The moves are expected to reduce costs by $300 million this year. On the call, CFO Peter Leemputte said operating expenses were actually down but the decline in gross margin was driven by reduced fixed cost absorption on lower production volumes. Plus, he noted there are higher freight costs due to fuel surcharges. This will affect both the third and fourth quarters, he noted, although Life Fitness will enter its strongest selling season at that time.
Nautilus to consolidate manufacturing facilities
Nautilus (NYSE: NLS) said it is consolidating its U.S. manufacturing and distribution facilities, closing its facilities in Tulsa, Okla., by the end of the year and transferring the work to its Independence, Va., site. Nautilus distribution will be consolidated into its two centers located in Independence and Portland, Ore.
“By streamlining these functions it supports our restructuring activity to provide better efficiency in our manufacturing processes and better service for our customers,” said Tim Joyce, senior vice president/general manager, in a statement.
The company said it does not plan to eliminate any major product lines as a result of the consolidation. Nautilus said it is still calculating the related cost and will release further information during its July 31 earnings conference call.
Nautilus has struggled as it tries to execute a turnaround plan amid a weak consumer spending environment. Former CEO Gregg Hamman left nearly a year ago, and a shareholder group took over control of its board in December.

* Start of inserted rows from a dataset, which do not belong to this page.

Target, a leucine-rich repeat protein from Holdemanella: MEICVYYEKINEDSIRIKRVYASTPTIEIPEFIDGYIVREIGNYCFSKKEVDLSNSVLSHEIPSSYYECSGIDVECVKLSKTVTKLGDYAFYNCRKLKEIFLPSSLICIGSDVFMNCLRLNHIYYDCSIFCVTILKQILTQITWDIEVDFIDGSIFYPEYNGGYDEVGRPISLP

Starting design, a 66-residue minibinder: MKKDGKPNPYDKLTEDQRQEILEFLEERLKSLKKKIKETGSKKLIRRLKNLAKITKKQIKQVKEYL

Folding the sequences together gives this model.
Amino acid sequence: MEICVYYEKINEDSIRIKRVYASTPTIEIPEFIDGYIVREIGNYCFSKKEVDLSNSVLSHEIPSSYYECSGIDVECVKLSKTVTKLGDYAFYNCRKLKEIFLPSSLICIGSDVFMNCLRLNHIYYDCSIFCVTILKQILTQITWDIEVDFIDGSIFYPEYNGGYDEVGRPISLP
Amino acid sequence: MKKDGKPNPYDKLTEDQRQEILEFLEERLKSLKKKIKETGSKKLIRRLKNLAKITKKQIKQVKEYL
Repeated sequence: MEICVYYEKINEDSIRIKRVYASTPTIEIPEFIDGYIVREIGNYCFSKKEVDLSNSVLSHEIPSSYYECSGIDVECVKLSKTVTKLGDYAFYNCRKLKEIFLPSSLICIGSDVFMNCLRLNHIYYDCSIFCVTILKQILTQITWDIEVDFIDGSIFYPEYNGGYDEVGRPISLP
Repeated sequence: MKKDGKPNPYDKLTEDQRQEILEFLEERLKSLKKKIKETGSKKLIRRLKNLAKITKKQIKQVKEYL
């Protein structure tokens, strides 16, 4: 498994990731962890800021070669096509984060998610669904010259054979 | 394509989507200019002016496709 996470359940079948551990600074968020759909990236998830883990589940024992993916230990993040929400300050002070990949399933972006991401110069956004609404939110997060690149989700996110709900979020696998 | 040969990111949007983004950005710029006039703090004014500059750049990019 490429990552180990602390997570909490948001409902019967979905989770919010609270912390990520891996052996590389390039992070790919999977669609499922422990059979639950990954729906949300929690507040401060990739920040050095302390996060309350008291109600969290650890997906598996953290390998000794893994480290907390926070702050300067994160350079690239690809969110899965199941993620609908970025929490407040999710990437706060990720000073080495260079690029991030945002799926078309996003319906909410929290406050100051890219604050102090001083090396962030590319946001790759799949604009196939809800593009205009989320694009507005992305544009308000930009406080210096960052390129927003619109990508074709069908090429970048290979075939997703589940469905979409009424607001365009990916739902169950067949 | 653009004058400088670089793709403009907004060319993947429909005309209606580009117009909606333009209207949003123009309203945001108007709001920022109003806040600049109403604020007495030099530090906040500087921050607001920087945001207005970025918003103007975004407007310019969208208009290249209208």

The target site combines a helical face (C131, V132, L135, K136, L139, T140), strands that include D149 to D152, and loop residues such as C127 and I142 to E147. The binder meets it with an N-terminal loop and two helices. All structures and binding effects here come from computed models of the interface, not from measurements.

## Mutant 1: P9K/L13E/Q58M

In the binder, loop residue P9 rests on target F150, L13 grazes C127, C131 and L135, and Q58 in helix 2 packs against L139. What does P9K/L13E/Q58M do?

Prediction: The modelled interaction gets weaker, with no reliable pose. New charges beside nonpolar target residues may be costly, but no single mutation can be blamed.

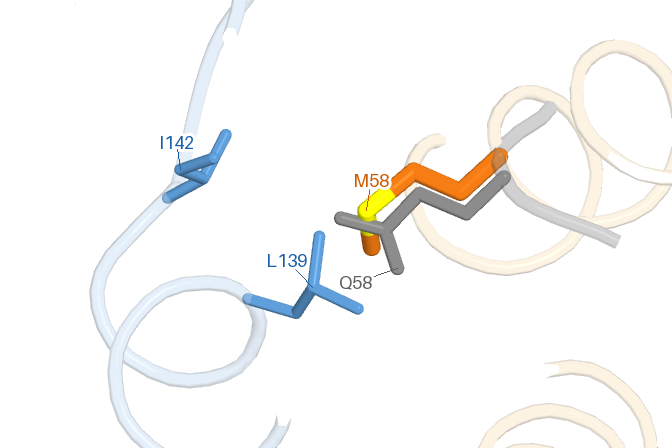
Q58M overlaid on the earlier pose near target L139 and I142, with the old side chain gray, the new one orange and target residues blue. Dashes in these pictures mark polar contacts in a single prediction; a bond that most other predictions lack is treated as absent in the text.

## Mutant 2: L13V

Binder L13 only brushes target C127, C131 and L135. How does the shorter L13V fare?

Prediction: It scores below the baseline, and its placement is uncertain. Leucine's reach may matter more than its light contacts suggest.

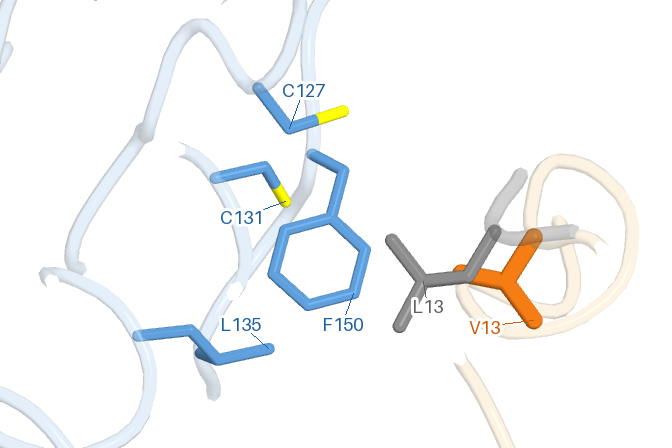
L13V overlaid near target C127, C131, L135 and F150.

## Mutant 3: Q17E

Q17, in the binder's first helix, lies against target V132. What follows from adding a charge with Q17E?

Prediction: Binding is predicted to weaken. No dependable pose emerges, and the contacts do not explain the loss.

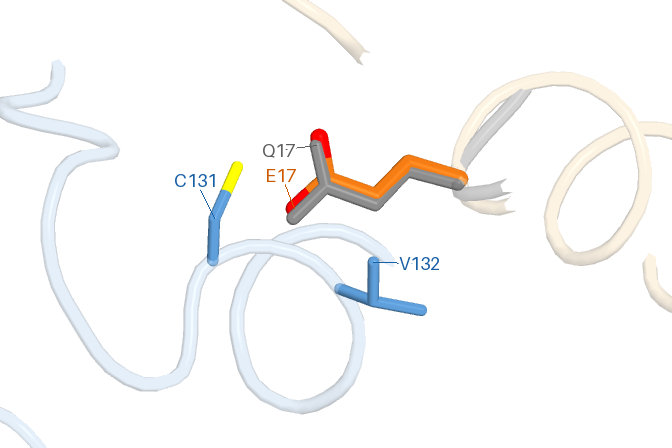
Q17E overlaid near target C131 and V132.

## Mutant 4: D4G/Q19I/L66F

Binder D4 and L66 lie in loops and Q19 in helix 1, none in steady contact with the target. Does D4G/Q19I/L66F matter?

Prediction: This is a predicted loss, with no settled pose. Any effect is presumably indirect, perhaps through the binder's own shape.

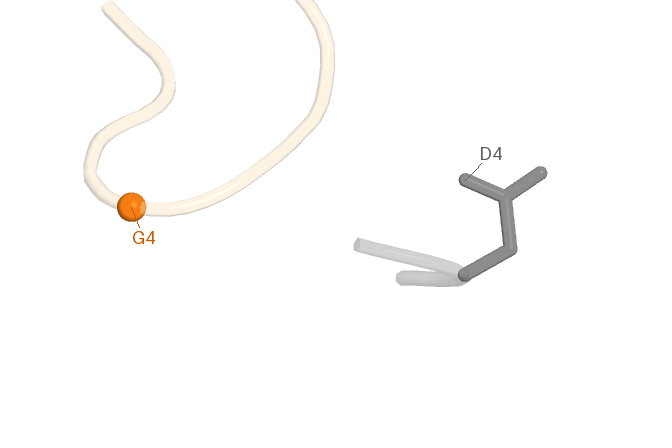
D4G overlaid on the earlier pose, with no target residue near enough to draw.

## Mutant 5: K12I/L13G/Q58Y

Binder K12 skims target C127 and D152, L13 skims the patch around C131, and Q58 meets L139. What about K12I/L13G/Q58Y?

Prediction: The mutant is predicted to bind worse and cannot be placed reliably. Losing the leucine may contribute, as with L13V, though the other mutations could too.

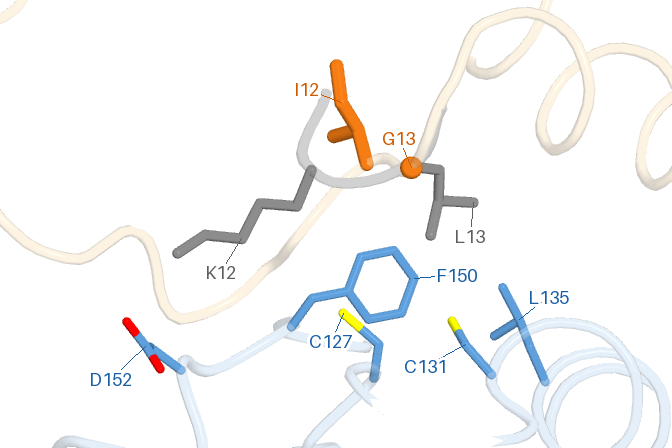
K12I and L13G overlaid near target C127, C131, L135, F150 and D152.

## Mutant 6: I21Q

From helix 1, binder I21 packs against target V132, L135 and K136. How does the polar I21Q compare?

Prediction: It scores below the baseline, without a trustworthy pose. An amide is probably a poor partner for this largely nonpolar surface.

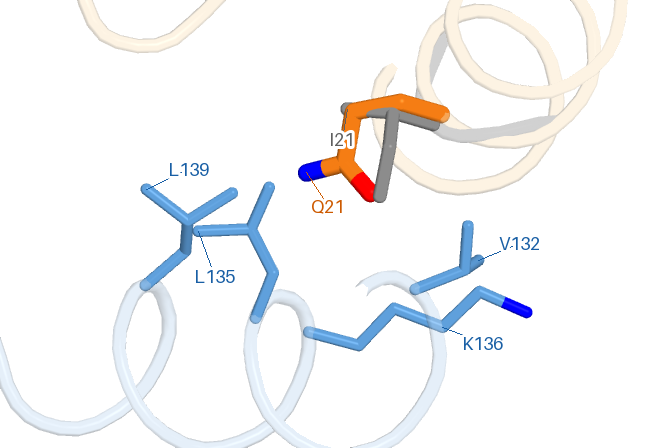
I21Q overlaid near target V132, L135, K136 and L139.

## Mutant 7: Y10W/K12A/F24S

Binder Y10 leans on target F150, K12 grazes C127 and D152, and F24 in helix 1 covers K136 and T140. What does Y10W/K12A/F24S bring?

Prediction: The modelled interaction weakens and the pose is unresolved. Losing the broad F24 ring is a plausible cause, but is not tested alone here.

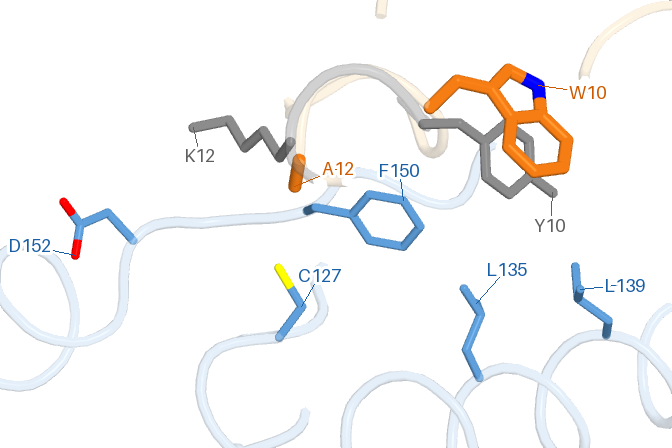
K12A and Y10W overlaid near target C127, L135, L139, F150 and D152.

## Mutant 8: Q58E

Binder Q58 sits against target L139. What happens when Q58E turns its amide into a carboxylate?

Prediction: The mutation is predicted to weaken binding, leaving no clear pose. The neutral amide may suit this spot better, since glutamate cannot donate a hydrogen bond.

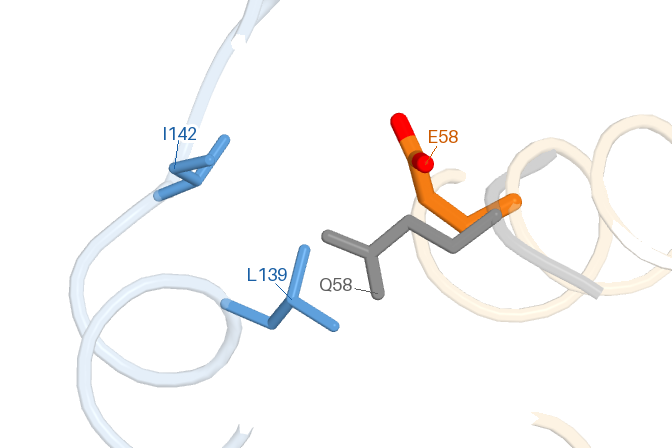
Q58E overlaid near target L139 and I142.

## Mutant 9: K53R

The company posted a loss of $6.4 million, or $0.20 per share, in the first quarter.
Shares of the company fell $0.35 to close at $5.15 on July 24.
Life Time Fitness posts Q2 profit
Life Time Fitness (NYSE:LTM) experienced a 20-percent growth spurt in its second-quarter earnings, helped by increased membership.

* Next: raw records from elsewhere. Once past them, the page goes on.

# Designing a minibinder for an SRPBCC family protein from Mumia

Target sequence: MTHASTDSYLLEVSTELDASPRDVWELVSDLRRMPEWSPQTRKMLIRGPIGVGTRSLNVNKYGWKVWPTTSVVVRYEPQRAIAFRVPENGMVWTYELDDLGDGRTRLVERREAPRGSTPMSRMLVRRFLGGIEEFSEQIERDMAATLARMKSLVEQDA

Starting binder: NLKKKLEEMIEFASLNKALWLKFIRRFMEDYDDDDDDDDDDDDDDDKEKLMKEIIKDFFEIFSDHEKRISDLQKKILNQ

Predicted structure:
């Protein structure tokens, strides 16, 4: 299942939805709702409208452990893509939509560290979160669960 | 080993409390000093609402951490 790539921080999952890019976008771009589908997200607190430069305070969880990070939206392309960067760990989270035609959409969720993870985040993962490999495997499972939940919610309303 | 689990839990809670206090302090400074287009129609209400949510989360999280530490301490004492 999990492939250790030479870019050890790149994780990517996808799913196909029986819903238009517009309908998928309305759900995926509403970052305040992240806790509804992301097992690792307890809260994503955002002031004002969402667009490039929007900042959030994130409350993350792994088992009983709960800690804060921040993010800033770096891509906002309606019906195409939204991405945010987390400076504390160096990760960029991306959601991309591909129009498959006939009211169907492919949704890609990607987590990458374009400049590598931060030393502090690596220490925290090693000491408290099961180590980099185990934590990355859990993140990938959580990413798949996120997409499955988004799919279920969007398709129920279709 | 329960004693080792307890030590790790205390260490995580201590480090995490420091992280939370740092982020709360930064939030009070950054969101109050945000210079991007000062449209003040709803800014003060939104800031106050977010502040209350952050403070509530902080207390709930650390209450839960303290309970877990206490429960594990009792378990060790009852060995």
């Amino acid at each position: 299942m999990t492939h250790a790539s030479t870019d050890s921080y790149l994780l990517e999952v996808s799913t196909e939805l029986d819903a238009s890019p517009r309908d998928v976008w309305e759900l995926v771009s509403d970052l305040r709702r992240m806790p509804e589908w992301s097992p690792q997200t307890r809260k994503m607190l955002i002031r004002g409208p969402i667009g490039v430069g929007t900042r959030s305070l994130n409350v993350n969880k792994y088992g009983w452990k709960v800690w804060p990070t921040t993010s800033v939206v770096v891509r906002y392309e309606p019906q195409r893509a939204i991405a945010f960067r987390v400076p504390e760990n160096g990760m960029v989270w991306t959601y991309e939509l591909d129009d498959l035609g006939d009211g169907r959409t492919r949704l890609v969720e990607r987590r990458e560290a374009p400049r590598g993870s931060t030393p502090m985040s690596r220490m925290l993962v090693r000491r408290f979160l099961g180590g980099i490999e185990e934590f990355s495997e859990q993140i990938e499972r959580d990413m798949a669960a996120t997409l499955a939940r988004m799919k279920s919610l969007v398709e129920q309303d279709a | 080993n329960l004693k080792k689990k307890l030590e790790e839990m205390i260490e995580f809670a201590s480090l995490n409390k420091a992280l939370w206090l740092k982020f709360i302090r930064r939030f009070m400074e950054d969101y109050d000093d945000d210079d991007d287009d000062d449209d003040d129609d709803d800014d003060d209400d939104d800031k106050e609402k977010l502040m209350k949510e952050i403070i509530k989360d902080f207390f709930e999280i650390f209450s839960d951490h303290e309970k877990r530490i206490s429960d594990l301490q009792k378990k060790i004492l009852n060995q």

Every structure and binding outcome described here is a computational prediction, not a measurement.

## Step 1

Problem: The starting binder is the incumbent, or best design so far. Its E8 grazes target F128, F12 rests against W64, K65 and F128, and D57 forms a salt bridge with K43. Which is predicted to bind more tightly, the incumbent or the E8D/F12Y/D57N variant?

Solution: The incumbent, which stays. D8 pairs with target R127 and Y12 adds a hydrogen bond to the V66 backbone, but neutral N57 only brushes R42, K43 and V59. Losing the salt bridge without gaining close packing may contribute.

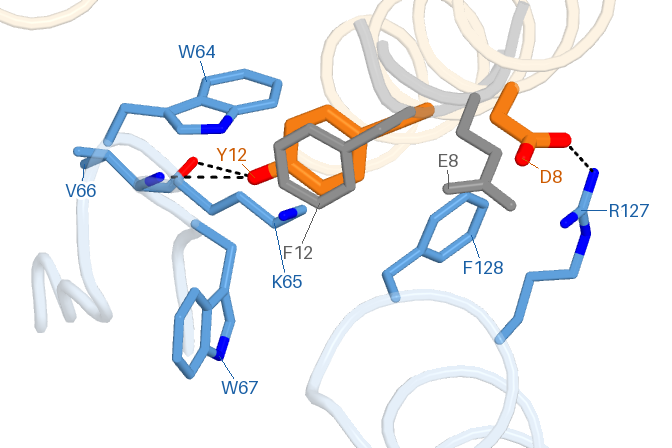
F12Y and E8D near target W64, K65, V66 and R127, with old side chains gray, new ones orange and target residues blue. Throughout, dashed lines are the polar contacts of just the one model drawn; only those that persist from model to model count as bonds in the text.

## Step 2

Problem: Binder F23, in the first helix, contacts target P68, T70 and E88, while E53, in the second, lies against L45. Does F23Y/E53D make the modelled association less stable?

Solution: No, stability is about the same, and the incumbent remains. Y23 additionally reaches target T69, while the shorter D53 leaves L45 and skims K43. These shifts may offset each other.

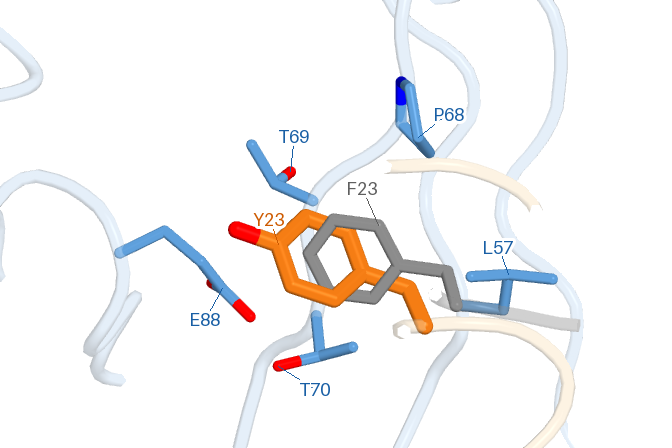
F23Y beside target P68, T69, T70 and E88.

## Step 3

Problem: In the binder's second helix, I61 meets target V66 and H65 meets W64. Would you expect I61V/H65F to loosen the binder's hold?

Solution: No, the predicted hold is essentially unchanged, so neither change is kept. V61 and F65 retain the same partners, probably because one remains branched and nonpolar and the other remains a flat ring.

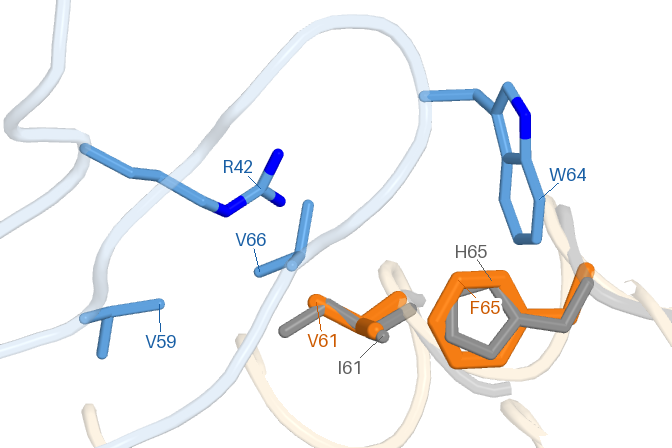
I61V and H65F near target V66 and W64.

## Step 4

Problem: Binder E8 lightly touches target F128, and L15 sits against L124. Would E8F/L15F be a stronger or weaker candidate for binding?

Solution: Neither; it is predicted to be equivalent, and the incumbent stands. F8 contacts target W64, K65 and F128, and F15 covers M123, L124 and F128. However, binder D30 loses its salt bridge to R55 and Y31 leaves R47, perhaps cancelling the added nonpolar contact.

Net income rose to $19.8 million, or $0.50 a share, for the three months ended June 30, from $16.5 million, or $0.44 a share, in the same period last year.

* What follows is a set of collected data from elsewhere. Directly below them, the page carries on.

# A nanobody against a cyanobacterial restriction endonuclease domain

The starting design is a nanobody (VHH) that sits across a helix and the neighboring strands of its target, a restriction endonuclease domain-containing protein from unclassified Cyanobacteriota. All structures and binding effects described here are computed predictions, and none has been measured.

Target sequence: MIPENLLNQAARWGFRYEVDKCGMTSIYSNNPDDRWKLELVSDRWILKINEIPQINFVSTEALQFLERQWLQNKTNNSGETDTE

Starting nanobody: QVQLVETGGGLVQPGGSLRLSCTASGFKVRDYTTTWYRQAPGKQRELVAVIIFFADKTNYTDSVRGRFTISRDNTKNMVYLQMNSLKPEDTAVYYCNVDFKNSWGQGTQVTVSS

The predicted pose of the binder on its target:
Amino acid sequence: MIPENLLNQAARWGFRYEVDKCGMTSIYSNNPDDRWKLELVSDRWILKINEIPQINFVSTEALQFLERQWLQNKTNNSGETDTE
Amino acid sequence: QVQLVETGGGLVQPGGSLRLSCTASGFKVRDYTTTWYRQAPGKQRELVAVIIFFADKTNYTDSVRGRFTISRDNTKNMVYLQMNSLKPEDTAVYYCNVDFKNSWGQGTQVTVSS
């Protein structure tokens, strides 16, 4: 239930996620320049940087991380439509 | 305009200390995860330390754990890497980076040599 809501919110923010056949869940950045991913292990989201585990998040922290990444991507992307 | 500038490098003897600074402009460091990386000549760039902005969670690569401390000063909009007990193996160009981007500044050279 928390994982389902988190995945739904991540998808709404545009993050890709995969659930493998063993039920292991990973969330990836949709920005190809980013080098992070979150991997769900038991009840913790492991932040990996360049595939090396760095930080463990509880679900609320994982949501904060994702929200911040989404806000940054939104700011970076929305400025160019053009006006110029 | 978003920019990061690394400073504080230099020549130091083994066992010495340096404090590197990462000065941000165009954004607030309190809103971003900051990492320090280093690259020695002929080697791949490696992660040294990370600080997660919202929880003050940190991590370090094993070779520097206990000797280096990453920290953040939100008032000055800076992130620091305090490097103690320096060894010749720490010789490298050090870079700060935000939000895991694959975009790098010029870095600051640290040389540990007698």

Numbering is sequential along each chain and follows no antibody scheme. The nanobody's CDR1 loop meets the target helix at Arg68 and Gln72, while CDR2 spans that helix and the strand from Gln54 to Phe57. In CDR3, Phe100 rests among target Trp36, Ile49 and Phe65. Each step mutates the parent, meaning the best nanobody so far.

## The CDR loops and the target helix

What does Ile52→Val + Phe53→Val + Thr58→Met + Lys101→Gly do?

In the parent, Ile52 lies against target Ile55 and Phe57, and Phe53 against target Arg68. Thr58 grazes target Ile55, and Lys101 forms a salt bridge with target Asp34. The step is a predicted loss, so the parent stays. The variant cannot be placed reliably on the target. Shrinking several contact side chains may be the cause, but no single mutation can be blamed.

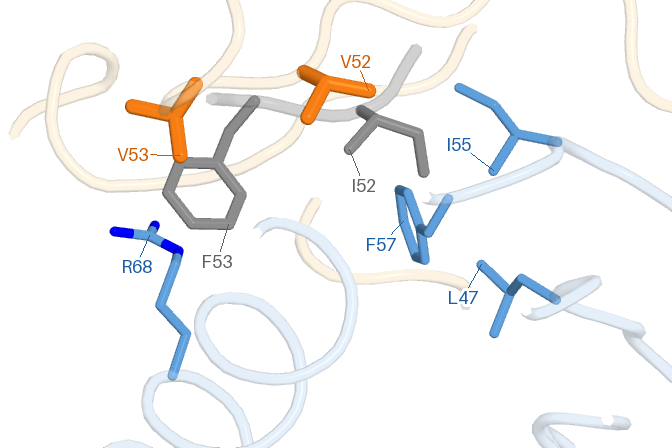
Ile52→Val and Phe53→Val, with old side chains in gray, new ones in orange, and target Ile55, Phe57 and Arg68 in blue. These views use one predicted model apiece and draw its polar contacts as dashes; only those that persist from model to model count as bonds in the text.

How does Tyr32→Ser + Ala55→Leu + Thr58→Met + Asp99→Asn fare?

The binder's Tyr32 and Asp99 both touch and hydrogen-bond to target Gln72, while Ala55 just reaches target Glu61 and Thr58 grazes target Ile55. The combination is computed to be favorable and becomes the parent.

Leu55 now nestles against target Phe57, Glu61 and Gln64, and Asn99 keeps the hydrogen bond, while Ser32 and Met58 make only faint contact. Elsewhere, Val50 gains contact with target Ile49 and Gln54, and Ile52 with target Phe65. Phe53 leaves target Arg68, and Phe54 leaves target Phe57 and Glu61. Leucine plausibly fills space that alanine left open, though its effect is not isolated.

Revenue rose 19 percent to $192.4 million from $162.1 million.
It said membership rose 12 percent to 547,497 in the second quarter compared with last year.
Total operating expenses during the quarter totaled $152.5 million compared to $128.6 million last year, driven primarily by increased expenses to support new centers, membership growth and presale activities.
EBITDA for the quarter grew 18.4 percent to $57.4 million from $48.5 million in 2007.
Shares of the company fell $3.94 to close at $33.63 on July 24.